● **Exercise goal**: Once the pictures are removed, return each record below exactly as written.

Items from a dataset:
+ + + +

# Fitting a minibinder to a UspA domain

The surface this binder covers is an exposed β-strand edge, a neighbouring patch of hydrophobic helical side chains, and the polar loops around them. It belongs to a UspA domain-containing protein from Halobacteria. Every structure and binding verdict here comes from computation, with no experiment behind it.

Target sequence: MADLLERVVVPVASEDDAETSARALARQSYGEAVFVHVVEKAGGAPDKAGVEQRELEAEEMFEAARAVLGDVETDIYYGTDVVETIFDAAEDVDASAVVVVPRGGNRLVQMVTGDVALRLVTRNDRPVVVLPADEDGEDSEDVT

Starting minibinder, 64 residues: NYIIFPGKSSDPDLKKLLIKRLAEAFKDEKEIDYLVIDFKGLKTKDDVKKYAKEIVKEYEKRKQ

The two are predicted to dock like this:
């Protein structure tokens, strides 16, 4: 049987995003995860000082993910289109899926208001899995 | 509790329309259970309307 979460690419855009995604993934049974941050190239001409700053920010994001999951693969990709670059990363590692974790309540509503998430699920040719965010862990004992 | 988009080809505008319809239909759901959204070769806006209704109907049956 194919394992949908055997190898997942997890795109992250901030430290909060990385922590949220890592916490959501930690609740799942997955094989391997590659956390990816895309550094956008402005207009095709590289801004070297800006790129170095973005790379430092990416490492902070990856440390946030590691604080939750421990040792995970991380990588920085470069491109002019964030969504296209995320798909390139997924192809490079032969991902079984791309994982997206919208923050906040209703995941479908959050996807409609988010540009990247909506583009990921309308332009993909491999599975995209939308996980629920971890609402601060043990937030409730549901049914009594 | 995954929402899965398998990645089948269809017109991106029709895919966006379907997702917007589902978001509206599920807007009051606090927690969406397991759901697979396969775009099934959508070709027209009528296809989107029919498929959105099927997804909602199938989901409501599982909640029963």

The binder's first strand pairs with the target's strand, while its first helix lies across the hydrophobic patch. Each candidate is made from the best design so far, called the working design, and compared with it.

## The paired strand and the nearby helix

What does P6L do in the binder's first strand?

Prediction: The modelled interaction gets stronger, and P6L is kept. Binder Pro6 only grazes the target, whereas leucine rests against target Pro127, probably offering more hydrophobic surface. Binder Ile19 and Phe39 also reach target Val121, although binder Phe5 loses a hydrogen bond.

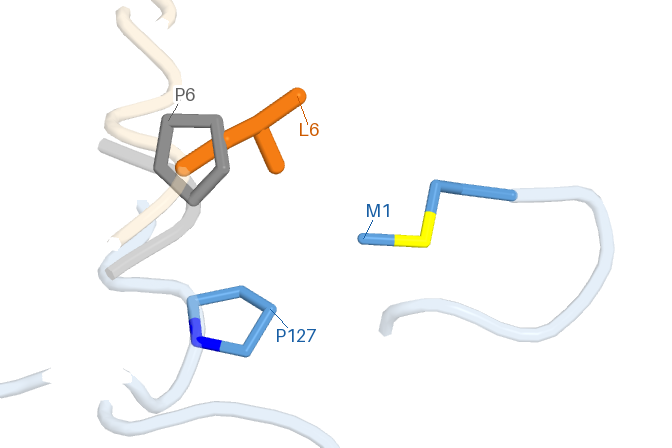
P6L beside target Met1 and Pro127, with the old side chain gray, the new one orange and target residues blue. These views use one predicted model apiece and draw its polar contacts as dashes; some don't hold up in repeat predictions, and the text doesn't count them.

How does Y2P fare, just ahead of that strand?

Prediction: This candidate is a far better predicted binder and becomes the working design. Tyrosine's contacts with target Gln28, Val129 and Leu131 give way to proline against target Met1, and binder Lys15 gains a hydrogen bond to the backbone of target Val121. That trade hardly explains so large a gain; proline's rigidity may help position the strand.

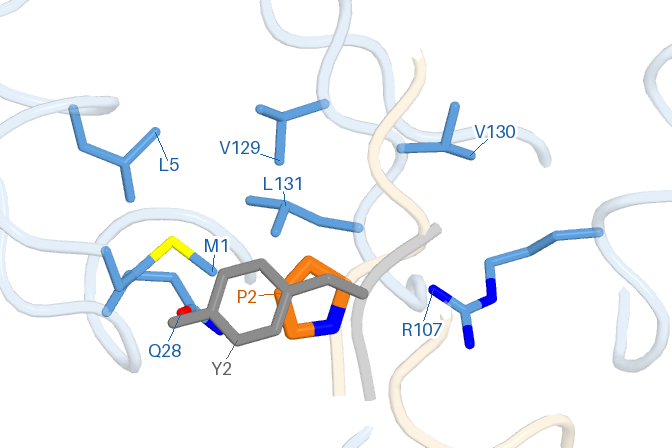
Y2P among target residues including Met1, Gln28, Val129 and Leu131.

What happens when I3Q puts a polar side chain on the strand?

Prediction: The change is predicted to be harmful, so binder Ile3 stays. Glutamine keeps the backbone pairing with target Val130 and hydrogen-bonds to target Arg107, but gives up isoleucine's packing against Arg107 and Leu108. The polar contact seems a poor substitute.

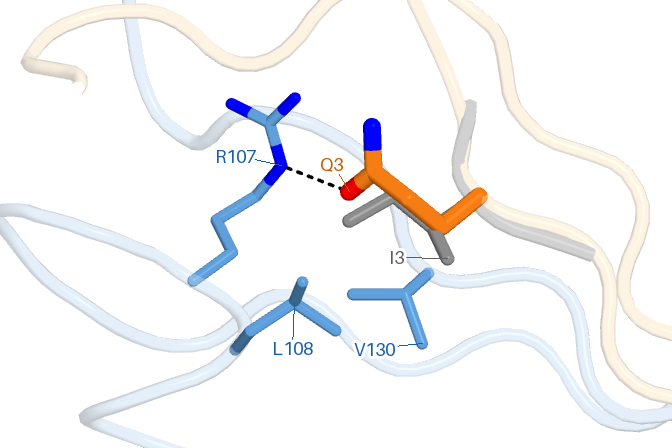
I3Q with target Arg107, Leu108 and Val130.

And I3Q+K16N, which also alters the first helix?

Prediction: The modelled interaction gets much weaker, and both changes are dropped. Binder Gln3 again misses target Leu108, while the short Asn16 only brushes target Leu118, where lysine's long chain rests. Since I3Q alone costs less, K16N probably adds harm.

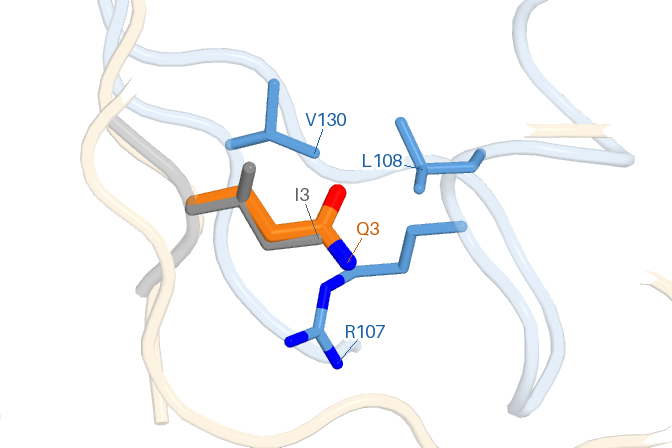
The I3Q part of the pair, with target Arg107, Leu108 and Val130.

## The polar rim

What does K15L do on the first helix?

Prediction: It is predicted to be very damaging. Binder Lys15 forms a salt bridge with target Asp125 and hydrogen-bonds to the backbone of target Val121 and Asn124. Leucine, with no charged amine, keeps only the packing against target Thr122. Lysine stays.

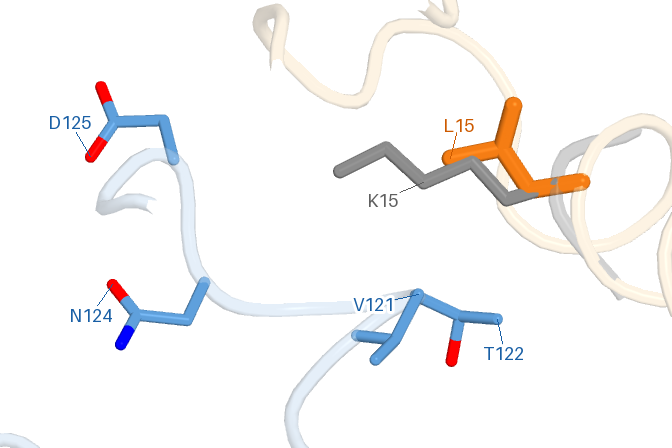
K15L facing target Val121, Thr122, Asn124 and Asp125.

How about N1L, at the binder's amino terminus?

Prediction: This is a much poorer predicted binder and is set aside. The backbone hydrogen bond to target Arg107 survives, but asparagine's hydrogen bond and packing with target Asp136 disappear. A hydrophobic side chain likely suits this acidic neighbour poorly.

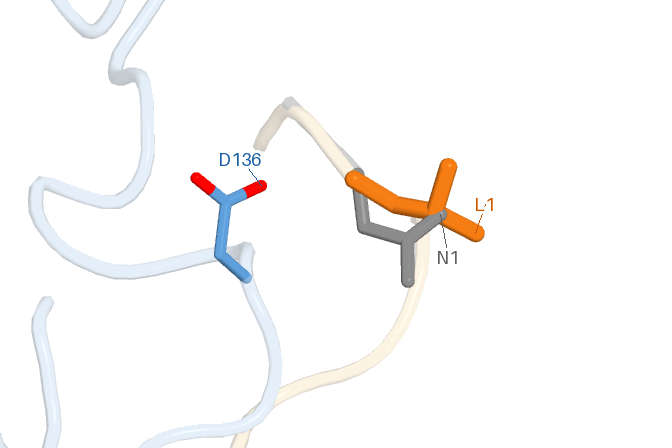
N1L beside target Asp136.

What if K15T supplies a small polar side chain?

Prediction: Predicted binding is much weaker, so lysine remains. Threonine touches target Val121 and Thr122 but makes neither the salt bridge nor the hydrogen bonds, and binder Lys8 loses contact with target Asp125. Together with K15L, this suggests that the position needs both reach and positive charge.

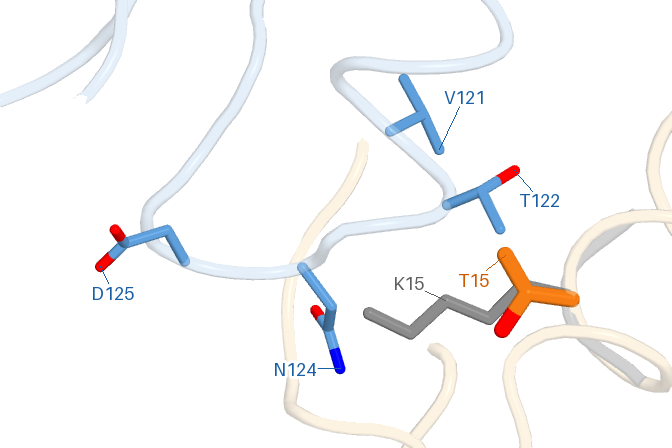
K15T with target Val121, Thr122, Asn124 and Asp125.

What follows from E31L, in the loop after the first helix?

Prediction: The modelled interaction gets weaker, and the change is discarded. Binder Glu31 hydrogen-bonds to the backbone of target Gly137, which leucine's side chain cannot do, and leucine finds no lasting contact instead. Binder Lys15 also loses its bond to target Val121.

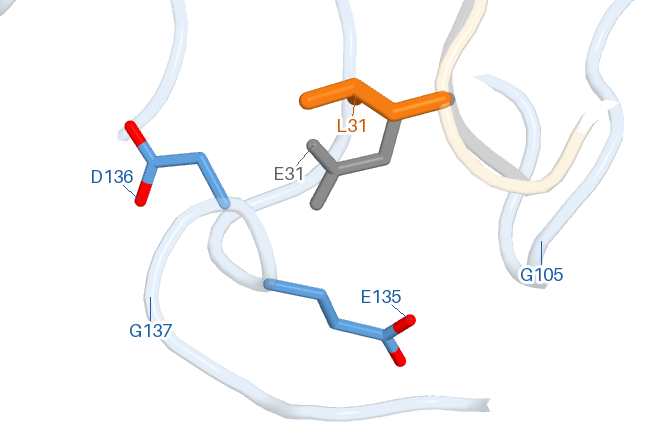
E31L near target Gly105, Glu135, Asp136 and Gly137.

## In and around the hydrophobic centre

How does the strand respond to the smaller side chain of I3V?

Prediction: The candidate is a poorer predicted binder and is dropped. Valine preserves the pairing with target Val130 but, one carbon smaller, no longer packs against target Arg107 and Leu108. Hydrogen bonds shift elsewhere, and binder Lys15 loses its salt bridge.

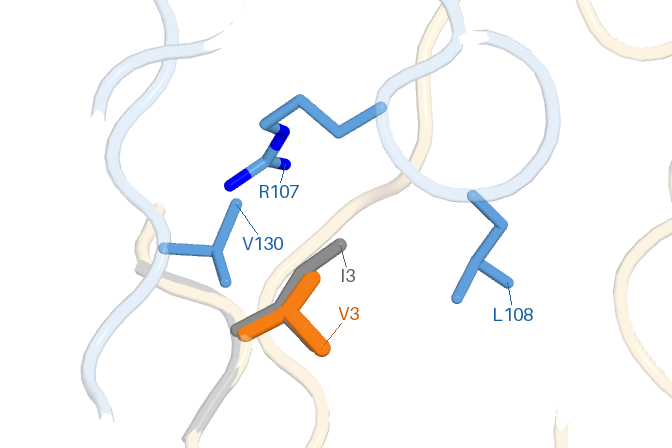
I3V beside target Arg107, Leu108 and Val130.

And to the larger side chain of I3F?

+ + + +

● **Problem solution**:
# Fitting a minibinder to a UspA domain

The surface this binder covers is an exposed β-strand edge, a neighbouring patch of hydrophobic helical side chains, and the polar loops around them. It belongs to a UspA domain-containing protein from Halobacteria. Every structure and binding verdict here comes from computation, with no experiment behind it.

Target sequence: MADLLERVVVPVASEDDAETSARALARQSYGEAVFVHVVEKAGGAPDKAGVEQRELEAEEMFEAARAVLGDVETDIYYGTDVVETIFDAAEDVDASAVVVVPRGGNRLVQMVTGDVALRLVTRNDRPVVVLPADEDGEDSEDVT

Starting minibinder, 64 residues: NYIIFPGKSSDPDLKKLLIKRLAEAFKDEKEIDYLVIDFKGLKTKDDVKKYAKEIVKEYEKRKQ

The two are predicted to dock like this:
């Protein structure tokens, strides 16, 4: 049987995003995860000082993910289109899926208001899995 | 509790329309259970309307 979460690419855009995604993934049974941050190239001409700053920010994001999951693969990709670059990363590692974790309540509503998430699920040719965010862990004992 | 988009080809505008319809239909759901959204070769806006209704109907049956 194919394992949908055997190898997942997890795109992250901030430290909060990385922590949220890592916490959501930690609740799942997955094989391997590659956390990816895309550094956008402005207009095709590289801004070297800006790129170095973005790379430092990416490492902070990856440390946030590691604080939750421990040792995970991380990588920085470069491109002019964030969504296209995320798909390139997924192809490079032969991902079984791309994982997206919208923050906040209703995941479908959050996807409609988010540009990247909506583009990921309308332009993909491999599975995209939308996980629920971890609402601060043990937030409730549901049914009594 | 995954929402899965398998990645089948269809017109991106029709895919966006379907997702917007589902978001509206599920807007009051606090927690969406397991759901697979396969775009099934959508070709027209009528296809989107029919498929959105099927997804909602199938989901409501599982909640029963």

The binder's first strand pairs with the target's strand, while its first helix lies across the hydrophobic patch. Each candidate is made from the best design so far, called the working design, and compared with it.

## The paired strand and the nearby helix

What does P6L do in the binder's first strand?

Prediction: The modelled interaction gets stronger, and P6L is kept. Binder Pro6 only grazes the target, whereas leucine rests against target Pro127, probably offering more hydrophobic surface. Binder Ile19 and Phe39 also reach target Val121, although binder Phe5 loses a hydrogen bond.

P6L beside target Met1 and Pro127, with the old side chain gray, the new one orange and target residues blue. These views use one predicted model apiece and draw its polar contacts as dashes; some don't hold up in repeat predictions, and the text doesn't count them.

How does Y2P fare, just ahead of that strand?

Prediction: This candidate is a far better predicted binder and becomes the working design. Tyrosine's contacts with target Gln28, Val129 and Leu131 give way to proline against target Met1, and binder Lys15 gains a hydrogen bond to the backbone of target Val121. That trade hardly explains so large a gain; proline's rigidity may help position the strand.

Y2P among target residues including Met1, Gln28, Val129 and Leu131.

What happens when I3Q puts a polar side chain on the strand?

Prediction: The change is predicted to be harmful, so binder Ile3 stays. Glutamine keeps the backbone pairing with target Val130 and hydrogen-bonds to target Arg107, but gives up isoleucine's packing against Arg107 and Leu108. The polar contact seems a poor substitute.

I3Q with target Arg107, Leu108 and Val130.

And I3Q+K16N, which also alters the first helix?

Prediction: The modelled interaction gets much weaker, and both changes are dropped. Binder Gln3 again misses target Leu108, while the short Asn16 only brushes target Leu118, where lysine's long chain rests. Since I3Q alone costs less, K16N probably adds harm.

The I3Q part of the pair, with target Arg107, Leu108 and Val130.

## The polar rim

What does K15L do on the first helix?

Prediction: It is predicted to be very damaging. Binder Lys15 forms a salt bridge with target Asp125 and hydrogen-bonds to the backbone of target Val121 and Asn124. Leucine, with no charged amine, keeps only the packing against target Thr122. Lysine stays.

K15L facing target Val121, Thr122, Asn124 and Asp125.

How about N1L, at the binder's amino terminus?

Prediction: This is a much poorer predicted binder and is set aside. The backbone hydrogen bond to target Arg107 survives, but asparagine's hydrogen bond and packing with target Asp136 disappear. A hydrophobic side chain likely suits this acidic neighbour poorly.

N1L beside target Asp136.

What if K15T supplies a small polar side chain?

Prediction: Predicted binding is much weaker, so lysine remains. Threonine touches target Val121 and Thr122 but makes neither the salt bridge nor the hydrogen bonds, and binder Lys8 loses contact with target Asp125. Together with K15L, this suggests that the position needs both reach and positive charge.

K15T with target Val121, Thr122, Asn124 and Asp125.

What follows from E31L, in the loop after the first helix?

Prediction: The modelled interaction gets weaker, and the change is discarded. Binder Glu31 hydrogen-bonds to the backbone of target Gly137, which leucine's side chain cannot do, and leucine finds no lasting contact instead. Binder Lys15 also loses its bond to target Val121.

E31L near target Gly105, Glu135, Asp136 and Gly137.

## In and around the hydrophobic centre

How does the strand respond to the smaller side chain of I3V?

Prediction: The candidate is a poorer predicted binder and is dropped. Valine preserves the pairing with target Val130 but, one carbon smaller, no longer packs against target Arg107 and Leu108. Hydrogen bonds shift elsewhere, and binder Lys15 loses its salt bridge.

I3V beside target Arg107, Leu108 and Val130.

And to the larger side chain of I3F?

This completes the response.